Dataset records:
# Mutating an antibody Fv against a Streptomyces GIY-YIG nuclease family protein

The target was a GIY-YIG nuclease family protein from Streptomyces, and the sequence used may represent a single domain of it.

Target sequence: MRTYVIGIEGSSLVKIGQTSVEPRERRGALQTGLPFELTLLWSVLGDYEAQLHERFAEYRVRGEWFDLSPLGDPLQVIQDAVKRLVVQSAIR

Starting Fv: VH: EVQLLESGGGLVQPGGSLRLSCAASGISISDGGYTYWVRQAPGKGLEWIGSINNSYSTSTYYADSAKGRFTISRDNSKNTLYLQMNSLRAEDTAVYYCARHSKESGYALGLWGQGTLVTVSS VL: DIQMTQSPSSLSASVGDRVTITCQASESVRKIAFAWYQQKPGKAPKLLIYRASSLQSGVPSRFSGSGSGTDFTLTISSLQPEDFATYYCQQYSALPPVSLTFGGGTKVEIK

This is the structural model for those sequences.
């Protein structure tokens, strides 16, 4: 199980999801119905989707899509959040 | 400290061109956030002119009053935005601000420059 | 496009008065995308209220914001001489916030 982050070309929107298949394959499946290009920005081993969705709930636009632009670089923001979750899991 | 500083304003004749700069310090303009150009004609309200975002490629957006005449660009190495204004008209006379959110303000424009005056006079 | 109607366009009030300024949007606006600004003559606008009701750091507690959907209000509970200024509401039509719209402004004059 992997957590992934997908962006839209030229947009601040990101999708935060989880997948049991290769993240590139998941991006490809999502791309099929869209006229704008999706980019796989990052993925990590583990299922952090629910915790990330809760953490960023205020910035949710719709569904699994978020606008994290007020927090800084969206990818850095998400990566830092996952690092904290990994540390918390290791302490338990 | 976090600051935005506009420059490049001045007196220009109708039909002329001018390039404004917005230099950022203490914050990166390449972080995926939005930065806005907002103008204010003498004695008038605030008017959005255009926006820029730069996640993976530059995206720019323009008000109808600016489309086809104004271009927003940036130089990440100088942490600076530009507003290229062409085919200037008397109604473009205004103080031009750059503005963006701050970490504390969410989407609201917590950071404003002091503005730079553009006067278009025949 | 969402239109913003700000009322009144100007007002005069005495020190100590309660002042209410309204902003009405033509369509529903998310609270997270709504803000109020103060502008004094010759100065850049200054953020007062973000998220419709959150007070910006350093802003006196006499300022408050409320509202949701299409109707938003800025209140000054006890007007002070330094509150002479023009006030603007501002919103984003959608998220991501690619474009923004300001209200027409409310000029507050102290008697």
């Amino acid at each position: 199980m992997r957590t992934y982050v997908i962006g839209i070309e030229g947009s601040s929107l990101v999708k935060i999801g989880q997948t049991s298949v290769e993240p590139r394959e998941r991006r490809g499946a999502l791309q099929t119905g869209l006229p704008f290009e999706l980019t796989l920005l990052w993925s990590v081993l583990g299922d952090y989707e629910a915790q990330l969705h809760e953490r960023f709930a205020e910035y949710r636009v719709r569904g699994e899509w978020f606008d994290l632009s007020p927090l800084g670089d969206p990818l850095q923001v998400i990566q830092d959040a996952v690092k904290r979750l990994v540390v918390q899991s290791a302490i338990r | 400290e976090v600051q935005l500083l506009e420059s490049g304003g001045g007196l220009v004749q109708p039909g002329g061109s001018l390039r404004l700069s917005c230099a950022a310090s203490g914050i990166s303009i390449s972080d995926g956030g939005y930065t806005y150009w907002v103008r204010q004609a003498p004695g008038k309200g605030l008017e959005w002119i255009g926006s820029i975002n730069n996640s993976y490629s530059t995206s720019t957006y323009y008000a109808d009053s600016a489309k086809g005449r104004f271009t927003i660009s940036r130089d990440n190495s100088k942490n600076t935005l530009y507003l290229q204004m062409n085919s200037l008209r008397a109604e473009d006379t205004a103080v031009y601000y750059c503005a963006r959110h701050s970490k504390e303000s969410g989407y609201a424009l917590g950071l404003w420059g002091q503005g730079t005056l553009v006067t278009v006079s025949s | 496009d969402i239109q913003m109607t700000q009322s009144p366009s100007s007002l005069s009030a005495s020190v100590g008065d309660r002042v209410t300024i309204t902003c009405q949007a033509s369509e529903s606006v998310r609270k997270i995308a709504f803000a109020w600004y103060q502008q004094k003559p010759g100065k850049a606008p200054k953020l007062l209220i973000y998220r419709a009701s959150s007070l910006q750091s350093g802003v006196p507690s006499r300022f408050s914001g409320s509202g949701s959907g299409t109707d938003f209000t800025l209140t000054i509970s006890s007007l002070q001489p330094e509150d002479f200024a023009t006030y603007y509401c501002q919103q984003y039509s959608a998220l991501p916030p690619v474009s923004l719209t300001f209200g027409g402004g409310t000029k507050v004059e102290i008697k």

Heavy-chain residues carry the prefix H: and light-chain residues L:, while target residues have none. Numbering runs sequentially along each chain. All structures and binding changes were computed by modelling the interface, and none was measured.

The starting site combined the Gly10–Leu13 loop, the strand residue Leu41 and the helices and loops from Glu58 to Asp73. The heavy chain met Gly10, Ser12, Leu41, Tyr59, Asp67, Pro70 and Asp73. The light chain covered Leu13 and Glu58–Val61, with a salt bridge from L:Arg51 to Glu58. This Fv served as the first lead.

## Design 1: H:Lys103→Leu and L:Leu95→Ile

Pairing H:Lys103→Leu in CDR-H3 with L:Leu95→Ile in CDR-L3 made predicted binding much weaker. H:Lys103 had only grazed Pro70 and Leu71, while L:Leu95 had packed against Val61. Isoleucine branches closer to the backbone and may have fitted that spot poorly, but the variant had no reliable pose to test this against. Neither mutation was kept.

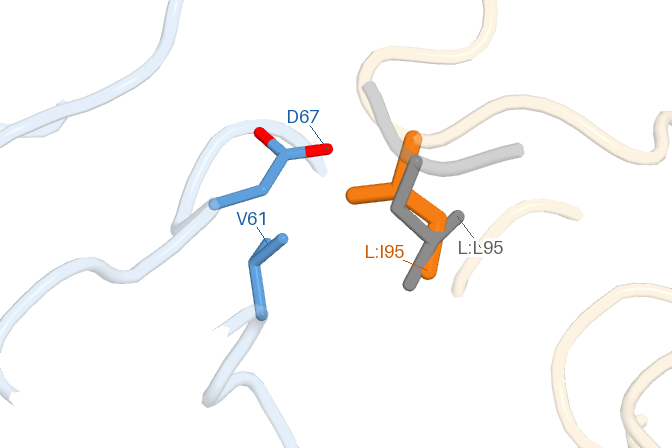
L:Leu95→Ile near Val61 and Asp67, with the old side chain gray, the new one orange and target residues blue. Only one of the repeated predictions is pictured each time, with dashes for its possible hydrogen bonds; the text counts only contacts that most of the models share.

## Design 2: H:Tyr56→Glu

▶ Work required:
The entries above need to be output again in full, exactly, and without pictures.

▶ Task solution:
# Mutating an antibody Fv against a Streptomyces GIY-YIG nuclease family protein

The target was a GIY-YIG nuclease family protein from Streptomyces, and the sequence used may represent a single domain of it.

Target sequence: MRTYVIGIEGSSLVKIGQTSVEPRERRGALQTGLPFELTLLWSVLGDYEAQLHERFAEYRVRGEWFDLSPLGDPLQVIQDAVKRLVVQSAIR

Starting Fv: VH: EVQLLESGGGLVQPGGSLRLSCAASGISISDGGYTYWVRQAPGKGLEWIGSINNSYSTSTYYADSAKGRFTISRDNSKNTLYLQMNSLRAEDTAVYYCARHSKESGYALGLWGQGTLVTVSS VL: DIQMTQSPSSLSASVGDRVTITCQASESVRKIAFAWYQQKPGKAPKLLIYRASSLQSGVPSRFSGSGSGTDFTLTISSLQPEDFATYYCQQYSALPPVSLTFGGGTKVEIK

This is the structural model for those sequences.
């Protein structure tokens, strides 16, 4: 199980999801119905989707899509959040 | 400290061109956030002119009053935005601000420059 | 496009008065995308209220914001001489916030 982050070309929107298949394959499946290009920005081993969705709930636009632009670089923001979750899991 | 500083304003004749700069310090303009150009004609309200975002490629957006005449660009190495204004008209006379959110303000424009005056006079 | 109607366009009030300024949007606006600004003559606008009701750091507690959907209000509970200024509401039509719209402004004059 992997957590992934997908962006839209030229947009601040990101999708935060989880997948049991290769993240590139998941991006490809999502791309099929869209006229704008999706980019796989990052993925990590583990299922952090629910915790990330809760953490960023205020910035949710719709569904699994978020606008994290007020927090800084969206990818850095998400990566830092996952690092904290990994540390918390290791302490338990 | 976090600051935005506009420059490049001045007196220009109708039909002329001018390039404004917005230099950022203490914050990166390449972080995926939005930065806005907002103008204010003498004695008038605030008017959005255009926006820029730069996640993976530059995206720019323009008000109808600016489309086809104004271009927003940036130089990440100088942490600076530009507003290229062409085919200037008397109604473009205004103080031009750059503005963006701050970490504390969410989407609201917590950071404003002091503005730079553009006067278009025949 | 969402239109913003700000009322009144100007007002005069005495020190100590309660002042209410309204902003009405033509369509529903998310609270997270709504803000109020103060502008004094010759100065850049200054953020007062973000998220419709959150007070910006350093802003006196006499300022408050409320509202949701299409109707938003800025209140000054006890007007002070330094509150002479023009006030603007501002919103984003959608998220991501690619474009923004300001209200027409409310000029507050102290008697």
């Amino acid at each position: 199980m992997r957590t992934y982050v997908i962006g839209i070309e030229g947009s601040s929107l990101v999708k935060i999801g989880q997948t049991s298949v290769e993240p590139r394959e998941r991006r490809g499946a999502l791309q099929t119905g869209l006229p704008f290009e999706l980019t796989l920005l990052w993925s990590v081993l583990g299922d952090y989707e629910a915790q990330l969705h809760e953490r960023f709930a205020e910035y949710r636009v719709r569904g699994e899509w978020f606008d994290l632009s007020p927090l800084g670089d969206p990818l850095q923001v998400i990566q830092d959040a996952v690092k904290r979750l990994v540390v918390q899991s290791a302490i338990r | 400290e976090v600051q935005l500083l506009e420059s490049g304003g001045g007196l220009v004749q109708p039909g002329g061109s001018l390039r404004l700069s917005c230099a950022a310090s203490g914050i990166s303009i390449s972080d995926g956030g939005y930065t806005y150009w907002v103008r204010q004609a003498p004695g008038k309200g605030l008017e959005w002119i255009g926006s820029i975002n730069n996640s993976y490629s530059t995206s720019t957006y323009y008000a109808d009053s600016a489309k086809g005449r104004f271009t927003i660009s940036r130089d990440n190495s100088k942490n600076t935005l530009y507003l290229q204004m062409n085919s200037l008209r008397a109604e473009d006379t205004a103080v031009y601000y750059c503005a963006r959110h701050s970490k504390e303000s969410g989407y609201a424009l917590g950071l404003w420059g002091q503005g730079t005056l553009v006067t278009v006079s025949s | 496009d969402i239109q913003m109607t700000q009322s009144p366009s100007s007002l005069s009030a005495s020190v100590g008065d309660r002042v209410t300024i309204t902003c009405q949007a033509s369509e529903s606006v998310r609270k997270i995308a709504f803000a109020w600004y103060q502008q004094k003559p010759g100065k850049a606008p200054k953020l007062l209220i973000y998220r419709a009701s959150s007070l910006q750091s350093g802003v006196p507690s006499r300022f408050s914001g409320s509202g949701s959907g299409t109707d938003f209000t800025l209140t000054i509970s006890s007007l002070q001489p330094e509150d002479f200024a023009t006030y603007y509401c501002q919103q984003y039509s959608a998220l991501p916030p690619v474009s923004l719209t300001f209200g027409g402004g409310t000029k507050v004059e102290i008697k």

Heavy-chain residues carry the prefix H: and light-chain residues L:, while target residues have none. Numbering runs sequentially along each chain. All structures and binding changes were computed by modelling the interface, and none was measured.

The starting site combined the Gly10–Leu13 loop, the strand residue Leu41 and the helices and loops from Glu58 to Asp73. The heavy chain met Gly10, Ser12, Leu41, Tyr59, Asp67, Pro70 and Asp73. The light chain covered Leu13 and Glu58–Val61, with a salt bridge from L:Arg51 to Glu58. This Fv served as the first lead.

## Design 1: H:Lys103→Leu and L:Leu95→Ile

Pairing H:Lys103→Leu in CDR-H3 with L:Leu95→Ile in CDR-L3 made predicted binding much weaker. H:Lys103 had only grazed Pro70 and Leu71, while L:Leu95 had packed against Val61. Isoleucine branches closer to the backbone and may have fitted that spot poorly, but the variant had no reliable pose to test this against. Neither mutation was kept.

L:Leu95→Ile near Val61 and Asp67, with the old side chain gray, the new one orange and target residues blue. Only one of the repeated predictions is pictured each time, with dashes for its possible hydrogen bonds; the text counts only contacts that most of the models share.

## Design 2: H:Tyr56→Glu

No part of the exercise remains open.